Entre os 20 perfis atacados pelo relatório, destacam-se:

  • Dr. Shawn Baker (@SBakerMD): médico ortopedista e atleta, defensor da dieta carnívora. Autor de The Carnivore Diet, compartilha resultados pessoais e de pacientes.
  • Nina Teicholz (@bigfatsurprise): jornalista investigativa, autora de The Big Fat Surprise, que expôs falhas nas diretrizes nutricionais oficiais.
  • Dr. Ken Berry (@KenDBerryMD): médico de família, autor de Lies My Doctor Told Me, com foco em redução de carboidratos.
  • Prof. Frédéric Leroy (@fleroy1974): cientista belga que pesquisa o papel cultural e nutricional da carne.
  • Prof. Frank Mitloehner (@GHGGuru): pesquisador da Universidade da Califórnia, especialista em emissões agropecuárias e práticas regenerativas.
  • Dr. Jason Fung (@drjasonfung): nefrologista canadense, referência no uso clínico do jejum intermitente.
  • Dr. Georgia Ede (@GeorgiaEdeMD): psiquiatra, estuda os efeitos da alimentação na saúde mental.
  • Dr. Garry Fettke (@FructoseNo): ortopedista australiano, crítico do excesso de açúcar e ultraprocessados.
  • Diana Rodgers (@SustainableDish): nutricionista e documentarista do filme Sacred Cow, defensora da pecuária regenerativa.
  • Prof. Tim Noakes (@ProfTimNoakes): cientista sul-africano renomado, com mais de 750 artigos, defensor das dietas low-carb.

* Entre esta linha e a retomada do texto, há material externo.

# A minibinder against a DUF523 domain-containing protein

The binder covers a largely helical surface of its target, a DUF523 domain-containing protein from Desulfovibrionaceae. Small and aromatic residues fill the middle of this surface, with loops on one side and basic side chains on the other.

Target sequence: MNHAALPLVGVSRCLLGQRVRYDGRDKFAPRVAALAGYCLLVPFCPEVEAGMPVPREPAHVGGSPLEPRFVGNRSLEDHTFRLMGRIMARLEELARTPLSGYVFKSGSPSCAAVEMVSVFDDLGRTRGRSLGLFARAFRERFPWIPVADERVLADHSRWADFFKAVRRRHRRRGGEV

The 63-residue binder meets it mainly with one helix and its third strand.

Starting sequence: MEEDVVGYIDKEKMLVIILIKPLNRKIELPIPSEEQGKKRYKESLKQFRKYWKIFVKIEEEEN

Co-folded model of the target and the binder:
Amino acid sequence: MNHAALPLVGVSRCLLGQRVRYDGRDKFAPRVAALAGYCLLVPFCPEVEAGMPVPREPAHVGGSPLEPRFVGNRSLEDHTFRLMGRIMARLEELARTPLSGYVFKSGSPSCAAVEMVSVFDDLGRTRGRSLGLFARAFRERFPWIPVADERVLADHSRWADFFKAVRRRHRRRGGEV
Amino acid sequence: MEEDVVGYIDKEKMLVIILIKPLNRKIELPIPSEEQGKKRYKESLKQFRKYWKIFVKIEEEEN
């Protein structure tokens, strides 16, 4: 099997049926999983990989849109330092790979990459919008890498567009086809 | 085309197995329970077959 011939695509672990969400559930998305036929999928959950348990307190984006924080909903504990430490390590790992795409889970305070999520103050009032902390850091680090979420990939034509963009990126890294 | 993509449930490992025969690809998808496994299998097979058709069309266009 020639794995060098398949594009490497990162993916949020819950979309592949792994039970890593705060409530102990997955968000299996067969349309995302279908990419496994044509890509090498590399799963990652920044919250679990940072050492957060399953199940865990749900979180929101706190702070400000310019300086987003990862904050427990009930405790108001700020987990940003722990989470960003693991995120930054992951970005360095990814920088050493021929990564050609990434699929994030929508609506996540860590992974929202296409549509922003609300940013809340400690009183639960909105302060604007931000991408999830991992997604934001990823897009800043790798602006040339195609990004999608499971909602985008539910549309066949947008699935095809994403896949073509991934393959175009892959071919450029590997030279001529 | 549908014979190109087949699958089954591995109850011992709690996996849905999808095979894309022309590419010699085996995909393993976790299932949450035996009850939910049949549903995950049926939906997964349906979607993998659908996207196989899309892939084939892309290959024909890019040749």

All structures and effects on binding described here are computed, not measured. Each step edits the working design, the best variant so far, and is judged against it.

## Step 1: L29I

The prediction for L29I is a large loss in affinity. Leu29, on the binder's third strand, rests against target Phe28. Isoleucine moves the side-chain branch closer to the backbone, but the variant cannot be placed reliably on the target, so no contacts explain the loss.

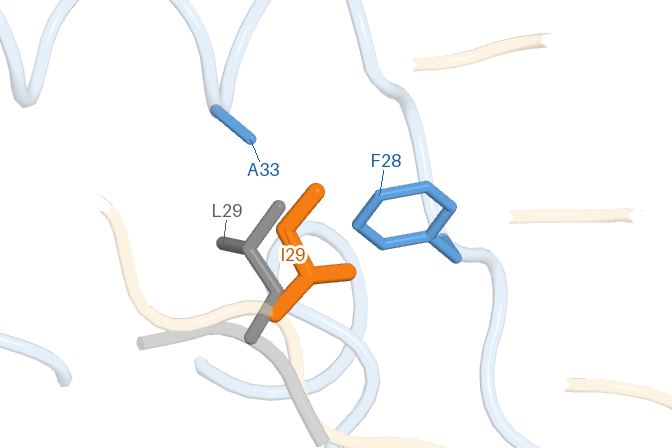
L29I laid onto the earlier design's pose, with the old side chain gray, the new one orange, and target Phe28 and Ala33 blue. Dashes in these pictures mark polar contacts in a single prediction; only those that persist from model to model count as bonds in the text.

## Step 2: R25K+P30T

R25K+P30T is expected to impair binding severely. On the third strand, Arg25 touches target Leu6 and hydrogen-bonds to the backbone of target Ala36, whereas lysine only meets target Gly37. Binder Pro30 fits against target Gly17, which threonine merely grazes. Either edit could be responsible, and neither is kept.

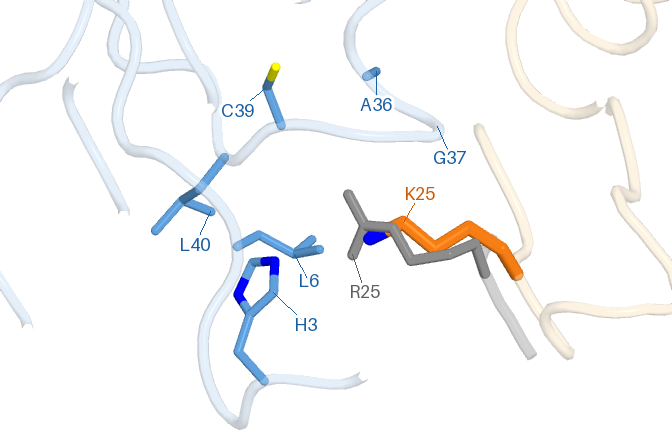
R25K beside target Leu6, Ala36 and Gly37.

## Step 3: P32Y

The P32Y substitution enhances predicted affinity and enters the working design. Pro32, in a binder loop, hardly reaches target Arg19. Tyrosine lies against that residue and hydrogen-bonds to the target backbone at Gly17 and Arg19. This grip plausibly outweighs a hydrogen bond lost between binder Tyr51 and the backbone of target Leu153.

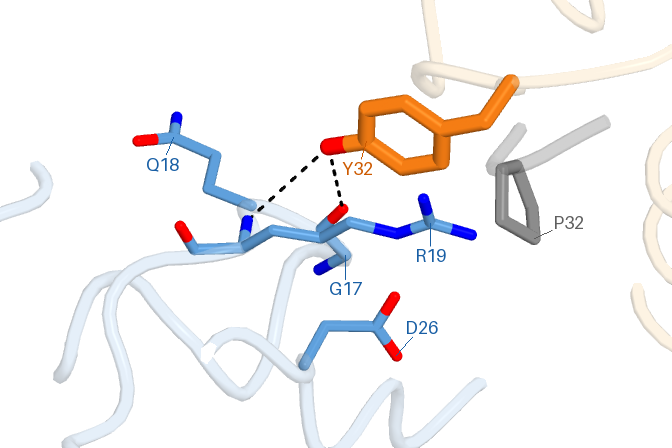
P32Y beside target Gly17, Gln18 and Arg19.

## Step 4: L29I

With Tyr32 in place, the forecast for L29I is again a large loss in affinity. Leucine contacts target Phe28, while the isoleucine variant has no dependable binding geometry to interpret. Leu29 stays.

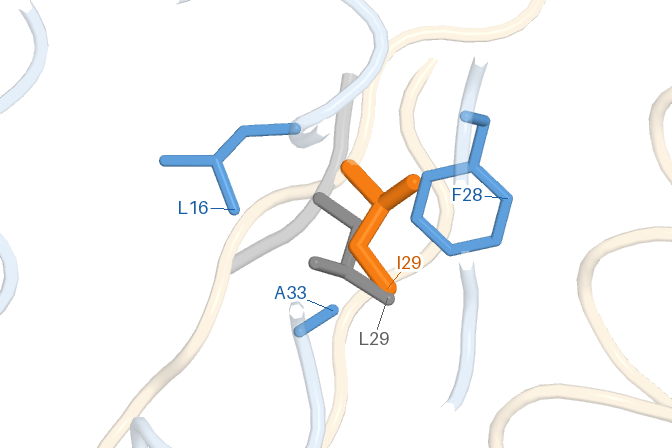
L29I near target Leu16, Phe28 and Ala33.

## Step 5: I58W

Essas vozes têm em comum a divulgação de dados clínicos, experiências reais e alternativas sustentáveis, baseadas em evidências, não em ideologias ou interesses corporativos.

Lições e reflexões

  1. A ciência precisa de debate: desacreditar opositores não fortalece a ciência, apenas a enfraquece.
  2. Dietas globais exigem flexibilidade: culturas, ecossistemas e economias são diversos demais para uma receita única.
  3. A nutrição é multifatorial: não é possível isolar alimentos individuais como vilões sem considerar contexto.
  4. Sustentabilidade não significa eliminar carne: práticas de pecuária regenerativa podem restaurar solos, preservar biodiversidade e capturar carbono.
  5. O direito de escolha deve ser respeitado: impor uma dieta universal ignora tradições culturais e necessidades regionais.

Conclusão

O EAT-Lancet buscou unir saúde e sustentabilidade em um único modelo alimentar, mas cometeu falhas sérias:

  • apoiou-se em evidências frágeis,
  • ignorou nutrientes essenciais,
  • subestimou diferenças regionais,
  • e tentou silenciar vozes críticas.

Enquanto isso, médicos, cientistas e comunicadores rotulados como "influenciadores da desinformação" oferecem informações embasadas, experiências clínicas e alternativas sustentáveis. Eles representam a verdadeira essência da ciência: questionar, investigar e debater abertamente.

Silenciar essas vozes não traz progresso. A ciência só avança com pluralidade, transparência e diálogo honesto.